Problem requirements ▸ The copy should hold exactly the lines below from the one that contains "Designer: Yes, modelled" through the one that contains "Interviewer: Does L46->W" and nothing else, so no pictures.

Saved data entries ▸
*** Block opens ***

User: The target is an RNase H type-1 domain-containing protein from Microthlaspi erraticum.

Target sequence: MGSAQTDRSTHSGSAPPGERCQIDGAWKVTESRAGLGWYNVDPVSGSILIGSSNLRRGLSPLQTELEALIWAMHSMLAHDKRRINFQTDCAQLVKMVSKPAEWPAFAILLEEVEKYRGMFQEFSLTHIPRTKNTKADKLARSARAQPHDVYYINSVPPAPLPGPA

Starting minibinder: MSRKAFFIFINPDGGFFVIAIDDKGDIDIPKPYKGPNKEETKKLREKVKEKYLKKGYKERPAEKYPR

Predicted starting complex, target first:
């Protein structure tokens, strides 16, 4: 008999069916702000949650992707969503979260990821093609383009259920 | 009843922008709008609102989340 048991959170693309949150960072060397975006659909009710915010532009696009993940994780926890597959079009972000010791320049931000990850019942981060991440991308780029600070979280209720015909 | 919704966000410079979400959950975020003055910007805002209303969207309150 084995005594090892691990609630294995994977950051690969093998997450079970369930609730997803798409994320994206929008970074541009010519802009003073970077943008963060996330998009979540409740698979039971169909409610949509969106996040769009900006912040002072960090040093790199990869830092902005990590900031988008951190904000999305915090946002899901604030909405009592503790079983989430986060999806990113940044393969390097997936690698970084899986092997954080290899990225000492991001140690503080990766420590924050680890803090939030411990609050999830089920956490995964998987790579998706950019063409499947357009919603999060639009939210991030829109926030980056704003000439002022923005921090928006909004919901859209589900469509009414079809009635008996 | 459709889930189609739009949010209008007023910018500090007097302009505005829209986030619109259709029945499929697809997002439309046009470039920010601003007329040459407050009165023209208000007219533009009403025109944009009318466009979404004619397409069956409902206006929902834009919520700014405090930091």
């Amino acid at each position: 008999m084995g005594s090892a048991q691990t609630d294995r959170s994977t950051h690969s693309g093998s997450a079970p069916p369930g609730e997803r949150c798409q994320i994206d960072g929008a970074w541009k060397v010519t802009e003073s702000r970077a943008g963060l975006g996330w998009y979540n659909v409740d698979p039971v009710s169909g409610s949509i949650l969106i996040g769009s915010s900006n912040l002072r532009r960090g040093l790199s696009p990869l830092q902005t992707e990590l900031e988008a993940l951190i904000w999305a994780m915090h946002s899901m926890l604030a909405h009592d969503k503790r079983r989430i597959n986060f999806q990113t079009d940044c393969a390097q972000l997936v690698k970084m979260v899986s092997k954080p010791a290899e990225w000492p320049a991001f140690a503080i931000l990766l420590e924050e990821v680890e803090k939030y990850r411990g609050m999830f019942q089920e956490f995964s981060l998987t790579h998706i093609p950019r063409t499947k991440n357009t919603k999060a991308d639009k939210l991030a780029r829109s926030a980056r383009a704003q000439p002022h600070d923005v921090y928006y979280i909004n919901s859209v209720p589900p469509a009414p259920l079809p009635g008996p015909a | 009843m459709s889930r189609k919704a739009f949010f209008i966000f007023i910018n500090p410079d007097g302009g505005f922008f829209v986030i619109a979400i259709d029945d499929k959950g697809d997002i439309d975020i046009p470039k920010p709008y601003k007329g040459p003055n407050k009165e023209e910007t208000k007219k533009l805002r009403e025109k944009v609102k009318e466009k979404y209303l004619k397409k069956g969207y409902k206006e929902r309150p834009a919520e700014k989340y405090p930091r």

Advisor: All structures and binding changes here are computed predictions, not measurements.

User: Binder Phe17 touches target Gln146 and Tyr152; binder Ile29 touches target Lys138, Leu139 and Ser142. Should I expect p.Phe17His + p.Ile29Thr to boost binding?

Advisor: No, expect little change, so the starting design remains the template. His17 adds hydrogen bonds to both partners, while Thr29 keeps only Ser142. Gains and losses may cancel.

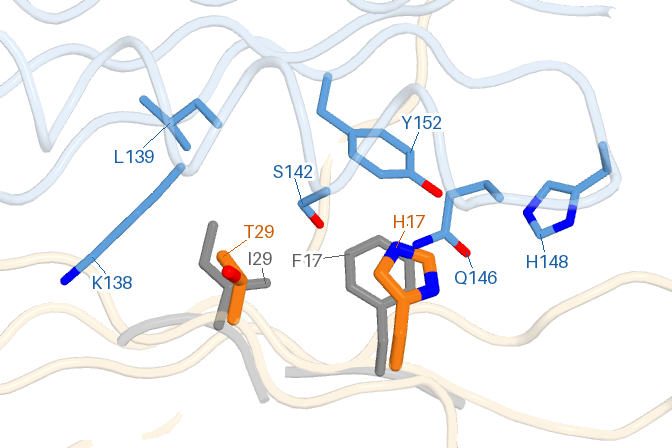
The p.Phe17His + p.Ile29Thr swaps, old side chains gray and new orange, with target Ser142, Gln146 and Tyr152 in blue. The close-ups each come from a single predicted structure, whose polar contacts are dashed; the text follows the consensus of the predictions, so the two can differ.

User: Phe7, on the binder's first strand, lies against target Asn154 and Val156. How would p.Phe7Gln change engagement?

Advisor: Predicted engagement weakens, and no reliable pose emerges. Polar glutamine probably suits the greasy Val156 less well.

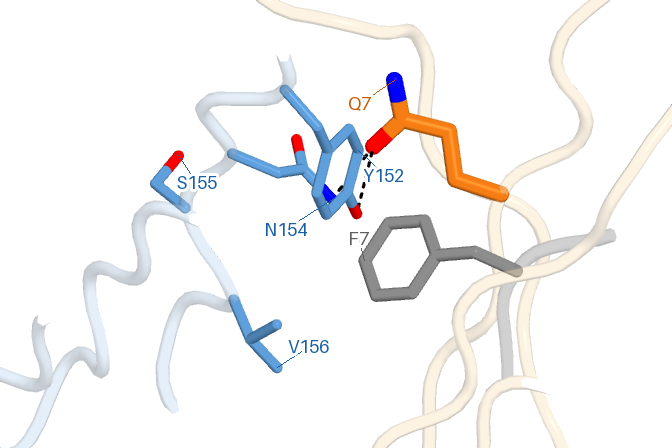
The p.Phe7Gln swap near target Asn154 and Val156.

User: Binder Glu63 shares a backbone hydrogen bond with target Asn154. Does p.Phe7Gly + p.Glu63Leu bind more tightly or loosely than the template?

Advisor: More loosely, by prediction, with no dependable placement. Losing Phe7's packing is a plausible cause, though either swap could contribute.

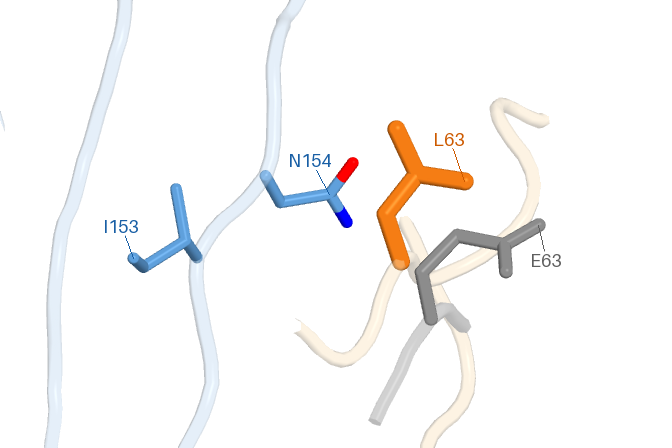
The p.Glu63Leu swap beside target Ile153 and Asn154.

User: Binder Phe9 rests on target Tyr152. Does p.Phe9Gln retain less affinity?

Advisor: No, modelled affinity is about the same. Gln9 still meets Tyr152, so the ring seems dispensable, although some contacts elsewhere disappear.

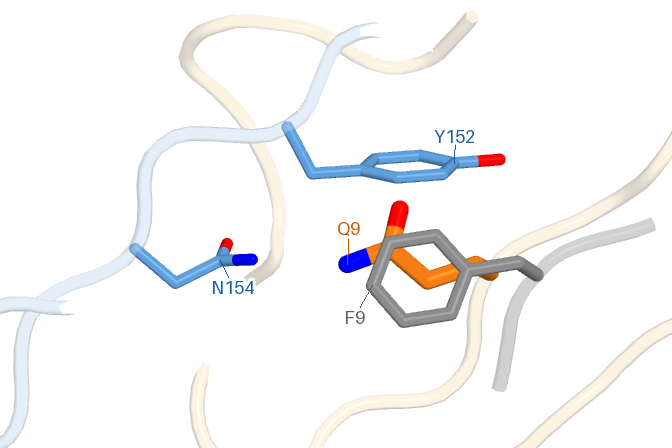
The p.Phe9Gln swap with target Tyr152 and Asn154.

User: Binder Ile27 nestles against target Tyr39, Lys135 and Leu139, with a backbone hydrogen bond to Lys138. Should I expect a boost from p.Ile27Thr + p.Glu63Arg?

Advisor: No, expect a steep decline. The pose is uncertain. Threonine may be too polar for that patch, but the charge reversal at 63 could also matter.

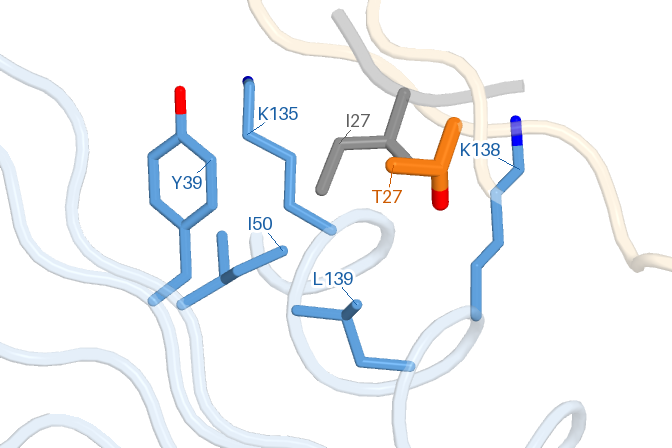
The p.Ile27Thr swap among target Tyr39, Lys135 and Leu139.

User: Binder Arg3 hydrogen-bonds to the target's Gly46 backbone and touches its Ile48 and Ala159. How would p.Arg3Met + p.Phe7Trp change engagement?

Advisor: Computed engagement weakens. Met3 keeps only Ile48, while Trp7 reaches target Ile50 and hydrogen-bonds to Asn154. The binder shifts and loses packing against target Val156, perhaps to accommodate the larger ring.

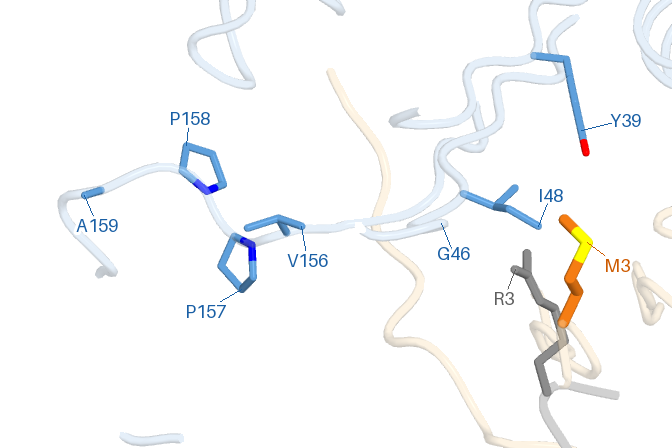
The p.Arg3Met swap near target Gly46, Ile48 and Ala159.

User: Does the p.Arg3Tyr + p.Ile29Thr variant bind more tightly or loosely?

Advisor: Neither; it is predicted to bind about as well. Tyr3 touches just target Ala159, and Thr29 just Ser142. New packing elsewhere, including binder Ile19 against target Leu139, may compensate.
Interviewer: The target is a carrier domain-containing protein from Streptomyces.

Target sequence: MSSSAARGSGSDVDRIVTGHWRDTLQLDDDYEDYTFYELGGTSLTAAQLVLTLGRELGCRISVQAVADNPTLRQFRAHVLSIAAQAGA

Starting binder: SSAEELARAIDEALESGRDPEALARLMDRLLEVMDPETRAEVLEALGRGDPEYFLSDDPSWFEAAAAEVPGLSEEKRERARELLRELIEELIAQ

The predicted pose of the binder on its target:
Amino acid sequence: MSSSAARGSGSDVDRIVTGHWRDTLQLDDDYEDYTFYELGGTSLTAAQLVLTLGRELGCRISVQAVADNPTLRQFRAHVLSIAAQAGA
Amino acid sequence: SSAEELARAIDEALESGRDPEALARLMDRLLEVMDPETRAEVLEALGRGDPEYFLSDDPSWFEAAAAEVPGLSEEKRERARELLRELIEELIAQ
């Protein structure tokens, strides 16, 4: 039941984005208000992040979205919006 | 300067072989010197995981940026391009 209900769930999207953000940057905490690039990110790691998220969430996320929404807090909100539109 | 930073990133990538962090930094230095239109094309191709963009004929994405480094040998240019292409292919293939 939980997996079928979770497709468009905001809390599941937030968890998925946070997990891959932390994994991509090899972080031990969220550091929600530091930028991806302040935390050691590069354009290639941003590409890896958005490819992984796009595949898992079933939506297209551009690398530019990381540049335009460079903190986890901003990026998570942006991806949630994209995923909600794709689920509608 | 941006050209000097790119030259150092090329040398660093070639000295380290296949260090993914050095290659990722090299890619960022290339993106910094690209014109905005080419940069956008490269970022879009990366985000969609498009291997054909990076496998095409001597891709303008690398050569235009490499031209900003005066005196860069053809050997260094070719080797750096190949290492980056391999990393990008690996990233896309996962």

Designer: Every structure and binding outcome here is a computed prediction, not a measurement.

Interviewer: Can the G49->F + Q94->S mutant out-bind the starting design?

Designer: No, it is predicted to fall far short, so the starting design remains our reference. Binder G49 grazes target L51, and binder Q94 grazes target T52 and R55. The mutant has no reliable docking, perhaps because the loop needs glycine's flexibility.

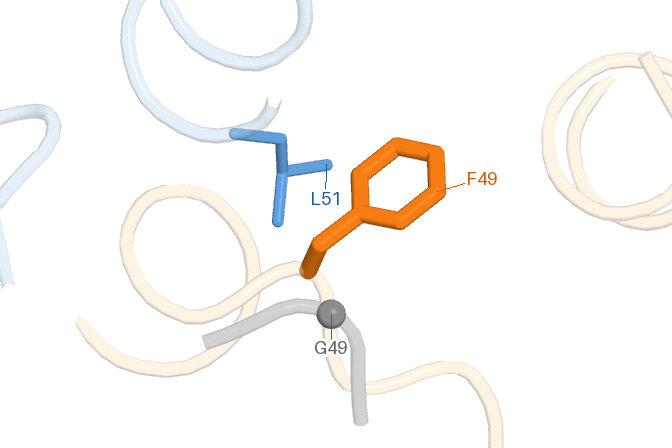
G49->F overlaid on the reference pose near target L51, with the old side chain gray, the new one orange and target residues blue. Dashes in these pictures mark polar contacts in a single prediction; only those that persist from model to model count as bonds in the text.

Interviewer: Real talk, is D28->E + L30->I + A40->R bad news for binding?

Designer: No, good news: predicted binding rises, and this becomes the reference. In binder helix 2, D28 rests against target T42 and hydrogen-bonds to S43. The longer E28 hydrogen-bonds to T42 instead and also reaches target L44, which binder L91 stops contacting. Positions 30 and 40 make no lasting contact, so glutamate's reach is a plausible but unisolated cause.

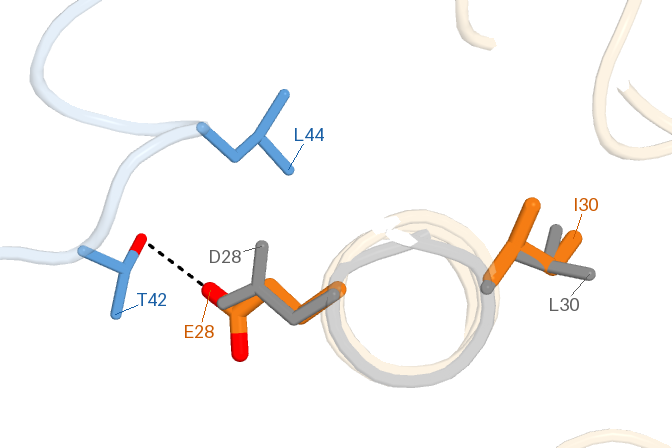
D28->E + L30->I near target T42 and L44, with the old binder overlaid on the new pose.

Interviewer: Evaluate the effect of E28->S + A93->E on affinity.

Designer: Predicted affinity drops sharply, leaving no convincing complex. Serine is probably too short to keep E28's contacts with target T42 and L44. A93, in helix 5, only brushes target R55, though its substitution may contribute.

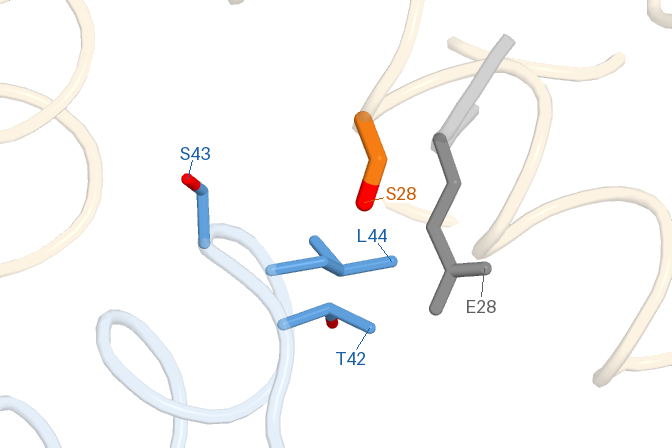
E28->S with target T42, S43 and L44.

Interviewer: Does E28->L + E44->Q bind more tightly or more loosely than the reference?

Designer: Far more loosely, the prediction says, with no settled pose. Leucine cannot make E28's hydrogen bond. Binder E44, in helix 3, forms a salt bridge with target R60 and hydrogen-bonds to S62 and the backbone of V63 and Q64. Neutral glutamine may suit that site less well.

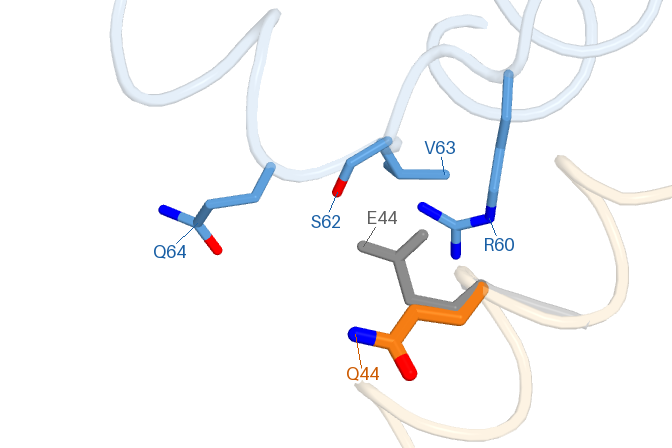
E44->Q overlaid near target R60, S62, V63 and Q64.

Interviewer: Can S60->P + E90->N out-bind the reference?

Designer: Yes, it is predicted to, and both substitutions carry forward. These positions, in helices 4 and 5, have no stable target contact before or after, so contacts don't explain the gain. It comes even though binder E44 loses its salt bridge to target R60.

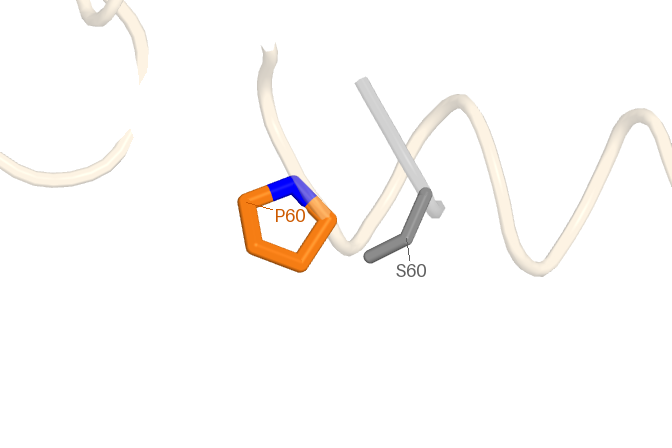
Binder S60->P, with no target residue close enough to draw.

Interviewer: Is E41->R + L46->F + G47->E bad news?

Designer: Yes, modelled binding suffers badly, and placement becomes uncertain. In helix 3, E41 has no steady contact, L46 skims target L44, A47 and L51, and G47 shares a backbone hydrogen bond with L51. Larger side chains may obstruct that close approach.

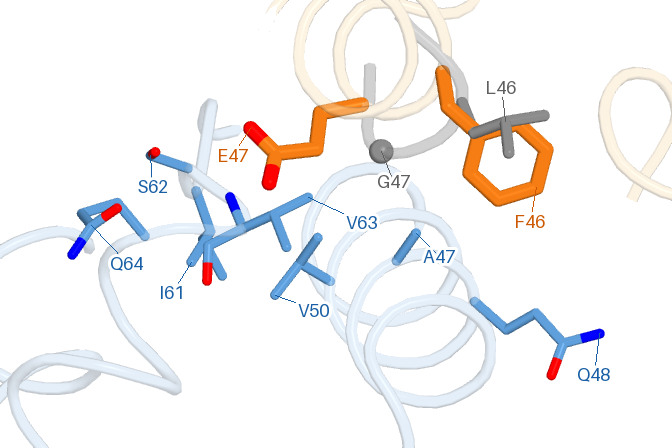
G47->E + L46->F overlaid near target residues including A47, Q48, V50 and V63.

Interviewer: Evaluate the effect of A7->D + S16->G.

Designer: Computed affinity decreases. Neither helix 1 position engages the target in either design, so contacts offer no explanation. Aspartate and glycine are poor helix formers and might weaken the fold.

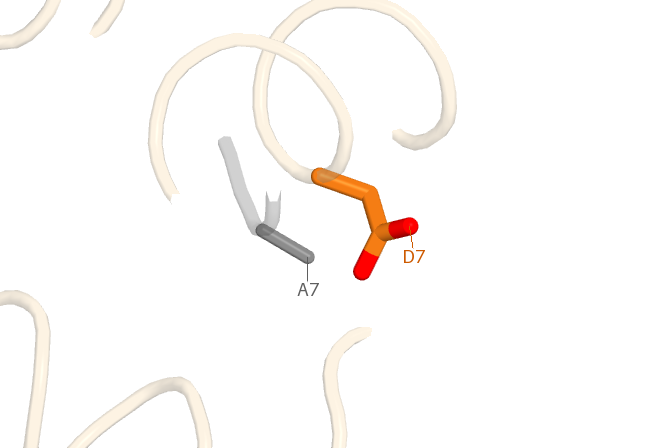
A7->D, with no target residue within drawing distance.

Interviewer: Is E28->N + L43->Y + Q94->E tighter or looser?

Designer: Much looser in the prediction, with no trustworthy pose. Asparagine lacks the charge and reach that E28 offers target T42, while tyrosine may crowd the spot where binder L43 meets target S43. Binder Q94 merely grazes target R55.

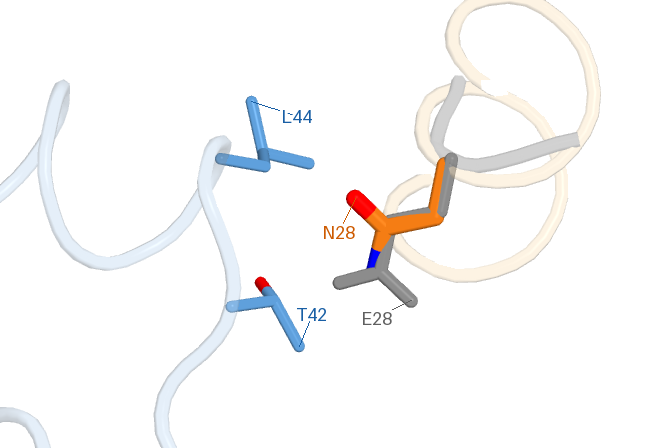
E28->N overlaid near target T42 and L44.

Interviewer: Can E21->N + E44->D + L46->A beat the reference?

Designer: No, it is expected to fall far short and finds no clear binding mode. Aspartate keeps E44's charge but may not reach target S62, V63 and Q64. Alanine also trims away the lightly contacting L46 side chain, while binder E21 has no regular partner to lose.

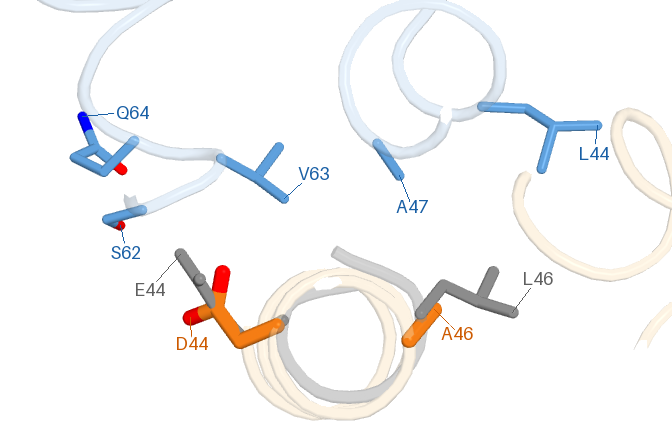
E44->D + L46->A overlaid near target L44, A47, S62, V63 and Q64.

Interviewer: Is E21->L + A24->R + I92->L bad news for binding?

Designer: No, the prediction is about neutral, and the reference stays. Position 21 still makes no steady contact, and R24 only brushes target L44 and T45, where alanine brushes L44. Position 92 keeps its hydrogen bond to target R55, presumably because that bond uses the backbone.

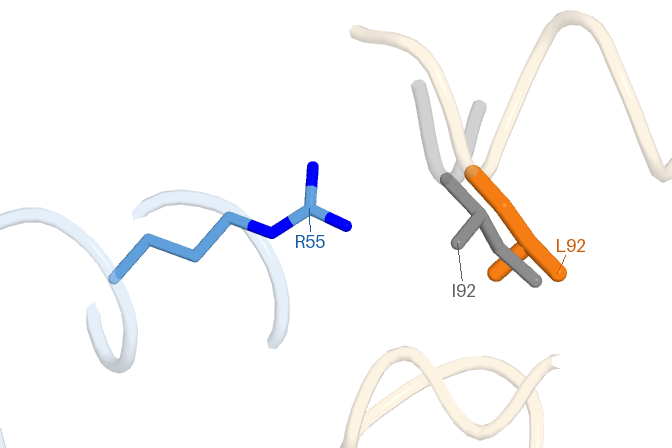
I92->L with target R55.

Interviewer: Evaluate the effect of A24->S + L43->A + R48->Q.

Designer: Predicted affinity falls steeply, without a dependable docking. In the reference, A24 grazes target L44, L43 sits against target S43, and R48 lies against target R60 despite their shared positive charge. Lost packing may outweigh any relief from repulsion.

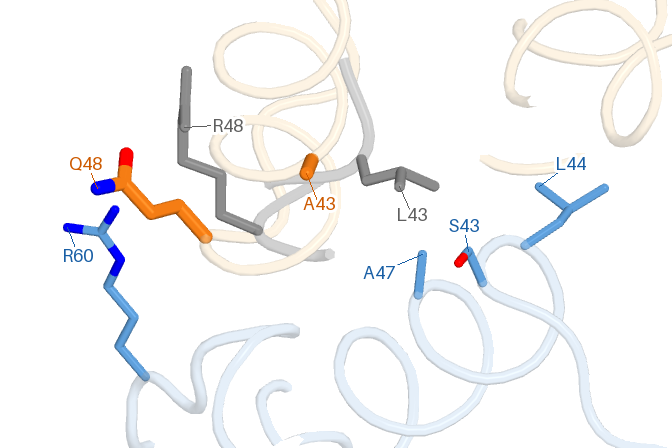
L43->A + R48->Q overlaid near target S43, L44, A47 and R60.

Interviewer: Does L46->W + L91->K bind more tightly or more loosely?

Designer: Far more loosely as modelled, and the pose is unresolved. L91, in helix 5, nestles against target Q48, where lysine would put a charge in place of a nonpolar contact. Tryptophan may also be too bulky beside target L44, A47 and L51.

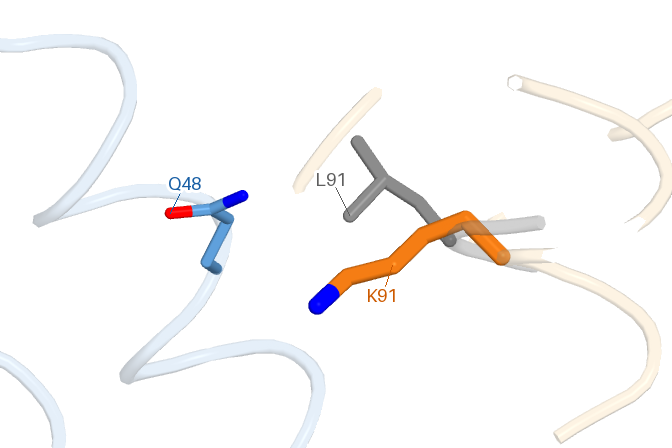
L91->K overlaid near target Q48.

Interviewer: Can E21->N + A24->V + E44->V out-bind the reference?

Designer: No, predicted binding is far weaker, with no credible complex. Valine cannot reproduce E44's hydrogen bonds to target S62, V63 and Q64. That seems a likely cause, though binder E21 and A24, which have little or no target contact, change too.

*** Block closes ***

Answer to this task ▸
Designer: Yes, modelled binding suffers badly, and placement becomes uncertain. In helix 3, E41 has no steady contact, L46 skims target L44, A47 and L51, and G47 shares a backbone hydrogen bond with L51. Larger side chains may obstruct that close approach.

G47->E + L46->F overlaid near target residues including A47, Q48, V50 and V63.

Interviewer: Evaluate the effect of A7->D + S16->G.

Designer: Computed affinity decreases. Neither helix 1 position engages the target in either design, so contacts offer no explanation. Aspartate and glycine are poor helix formers and might weaken the fold.

A7->D, with no target residue within drawing distance.

Interviewer: Is E28->N + L43->Y + Q94->E tighter or looser?

Designer: Much looser in the prediction, with no trustworthy pose. Asparagine lacks the charge and reach that E28 offers target T42, while tyrosine may crowd the spot where binder L43 meets target S43. Binder Q94 merely grazes target R55.

E28->N overlaid near target T42 and L44.

Interviewer: Can E21->N + E44->D + L46->A beat the reference?

Designer: No, it is expected to fall far short and finds no clear binding mode. Aspartate keeps E44's charge but may not reach target S62, V63 and Q64. Alanine also trims away the lightly contacting L46 side chain, while binder E21 has no regular partner to lose.

E44->D + L46->A overlaid near target L44, A47, S62, V63 and Q64.

Interviewer: Is E21->L + A24->R + I92->L bad news for binding?

Designer: No, the prediction is about neutral, and the reference stays. Position 21 still makes no steady contact, and R24 only brushes target L44 and T45, where alanine brushes L44. Position 92 keeps its hydrogen bond to target R55, presumably because that bond uses the backbone.

I92->L with target R55.

Interviewer: Evaluate the effect of A24->S + L43->A + R48->Q.

Designer: Predicted affinity falls steeply, without a dependable docking. In the reference, A24 grazes target L44, L43 sits against target S43, and R48 lies against target R60 despite their shared positive charge. Lost packing may outweigh any relief from repulsion.

L43->A + R48->Q overlaid near target S43, L44, A47 and R60.

Interviewer: Does L46->W + L91->K bind more tightly or more loosely?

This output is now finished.